Thousands of Nevadans will be affected by the new application of the law, she said, many with pending petitions and court orders requiring that they be removed from the sex offender registration. She is concerned that because those court orders haven’t been processed yet, the offenders’ names and faces will appear on the state’s website, causing “very grave harm” to people who should not actually be subjected to the law.
“Just because, by happenstance, the judges that they’re in front of didn’t make time to hear their cases earlier, doesn’t make them any more dangerous tomorrow than they are today,” McLetchie said, “and it certainly doesn’t make them any more dangerous than any of the people who have already been released from registration.”
She and Shell went to work on the motion as soon as their clients came forward with letters they received beginning June 1 notifying them of the change in sex offender registration enforcement.
“I don’t think my clients should suffer because of any delay on my part,” McLetchie said. “There has been no attempt to improperly delay or cause an emergency. We’ve literally been working on this day and night.”
A lawyer for the attorney general’s office, David Keene, argued the plaintiffs had ample time to file their motion. He objected to a “factual witness” called by the plaintiffs, arguing the man who was convicted of distributing child pornography in 2010 was giving speculative testimony about the harm the new implementation of the law might cause his family.
Keene declined to comment after the hearing.
“After years of litigation, both the Ninth Circuit Court of Appeals and highest court of the state of Nevada have found that the Adam Walsh Act is constitutional, and the Division of Public Safety will implement the Act pursuant to legislation that passed in 2007,” the attorney general’s office wrote in a statement.

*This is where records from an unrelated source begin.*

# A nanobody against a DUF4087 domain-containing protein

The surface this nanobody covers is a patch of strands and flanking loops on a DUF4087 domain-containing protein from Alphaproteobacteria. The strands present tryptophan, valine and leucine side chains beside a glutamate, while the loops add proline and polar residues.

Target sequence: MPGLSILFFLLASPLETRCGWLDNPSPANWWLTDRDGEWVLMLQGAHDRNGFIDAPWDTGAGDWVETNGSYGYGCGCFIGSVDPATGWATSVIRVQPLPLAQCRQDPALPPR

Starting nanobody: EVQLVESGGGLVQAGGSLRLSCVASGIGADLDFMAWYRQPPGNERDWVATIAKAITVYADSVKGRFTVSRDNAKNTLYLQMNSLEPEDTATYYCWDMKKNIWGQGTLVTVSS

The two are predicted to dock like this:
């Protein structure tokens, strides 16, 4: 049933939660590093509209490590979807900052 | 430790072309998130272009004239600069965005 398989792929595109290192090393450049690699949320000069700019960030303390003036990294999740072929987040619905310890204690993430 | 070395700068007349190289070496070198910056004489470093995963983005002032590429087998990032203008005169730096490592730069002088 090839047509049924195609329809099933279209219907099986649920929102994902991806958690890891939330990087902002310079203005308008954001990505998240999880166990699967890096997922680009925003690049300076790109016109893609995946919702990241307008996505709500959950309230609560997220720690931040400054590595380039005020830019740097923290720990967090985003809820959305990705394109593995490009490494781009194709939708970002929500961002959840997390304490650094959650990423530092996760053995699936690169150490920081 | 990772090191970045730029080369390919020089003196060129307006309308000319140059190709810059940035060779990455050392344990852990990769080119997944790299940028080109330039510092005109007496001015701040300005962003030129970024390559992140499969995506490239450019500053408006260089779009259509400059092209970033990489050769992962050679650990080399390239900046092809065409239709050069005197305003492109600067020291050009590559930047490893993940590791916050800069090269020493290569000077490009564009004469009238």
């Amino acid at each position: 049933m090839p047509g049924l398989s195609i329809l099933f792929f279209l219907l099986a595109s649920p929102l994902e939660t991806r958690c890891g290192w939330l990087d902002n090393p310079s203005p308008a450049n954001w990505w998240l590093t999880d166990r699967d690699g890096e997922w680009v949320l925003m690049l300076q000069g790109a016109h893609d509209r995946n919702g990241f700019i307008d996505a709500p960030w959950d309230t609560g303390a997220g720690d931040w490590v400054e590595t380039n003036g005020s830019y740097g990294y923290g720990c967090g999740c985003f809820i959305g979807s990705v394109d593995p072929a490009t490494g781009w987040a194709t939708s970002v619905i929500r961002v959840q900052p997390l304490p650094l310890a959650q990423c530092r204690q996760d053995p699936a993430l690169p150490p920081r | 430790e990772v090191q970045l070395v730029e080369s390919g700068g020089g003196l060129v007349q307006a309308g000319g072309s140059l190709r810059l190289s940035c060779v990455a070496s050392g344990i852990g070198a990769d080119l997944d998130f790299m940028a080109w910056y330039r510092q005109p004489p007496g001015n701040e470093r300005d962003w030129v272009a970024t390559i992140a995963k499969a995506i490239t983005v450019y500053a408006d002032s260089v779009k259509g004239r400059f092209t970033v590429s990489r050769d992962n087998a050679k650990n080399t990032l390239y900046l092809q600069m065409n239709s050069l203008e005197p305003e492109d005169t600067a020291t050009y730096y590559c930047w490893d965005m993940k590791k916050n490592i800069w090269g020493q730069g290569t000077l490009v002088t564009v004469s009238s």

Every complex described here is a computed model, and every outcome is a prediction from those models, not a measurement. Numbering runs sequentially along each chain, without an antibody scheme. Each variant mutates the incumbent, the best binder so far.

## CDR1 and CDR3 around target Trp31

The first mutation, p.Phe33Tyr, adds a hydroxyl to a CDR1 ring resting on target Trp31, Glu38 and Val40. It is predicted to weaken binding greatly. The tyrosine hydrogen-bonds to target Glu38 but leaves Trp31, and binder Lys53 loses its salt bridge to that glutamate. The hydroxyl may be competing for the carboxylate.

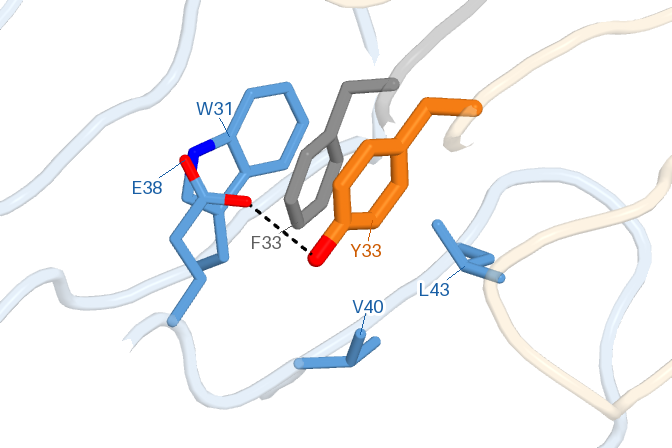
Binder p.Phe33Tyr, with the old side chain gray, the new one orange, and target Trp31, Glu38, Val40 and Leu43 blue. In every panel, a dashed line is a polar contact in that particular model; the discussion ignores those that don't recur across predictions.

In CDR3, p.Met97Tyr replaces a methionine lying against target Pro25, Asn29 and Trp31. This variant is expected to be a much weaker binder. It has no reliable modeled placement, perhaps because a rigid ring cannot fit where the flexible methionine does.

Smith said he wanted the state to have an opportunity to respond. The attorney general’s office must file its response by July 8, and the next hearing is set for July 12.
Hours after the judge’s ruling, a legislative money committee approved $545,000 to hire new staff for the state’s Criminal History Repository to handle the increased workload of processing fingerprints maintained by the repository.
“That additional workload … will create a staggering amount of work for the repository,” Butler told the Interim Finance Committee.
Annual sex offender verification procedures took about 3,300 hours of staff time to complete. The more frequent verifications now required will add 8,600 staff hours.
“We can’t do it with the staff we have today,” Butler said.
Review-Journal writer Sandra Chereb contributed to this report. Contact Kimber Laux at klaux@reviewjournal.com or 702-383-0283. Find @lauxkimber on Twitter.
SEX OFFENDER CLASSIFICATIONS
Tier 1 (Low risk) — A convicted sex offender who is assessed as posing a possible risk of recidivism and threat to public safety.
Tier 2 (Moderate risk) — A convicted sex offender who is assessed as posing a probable risk of recidivism and threat to public safety.
Tier 3 (High risk) — A convicted sex offender who is assessed as posing a substantial risk of recidivism and threat to public safety.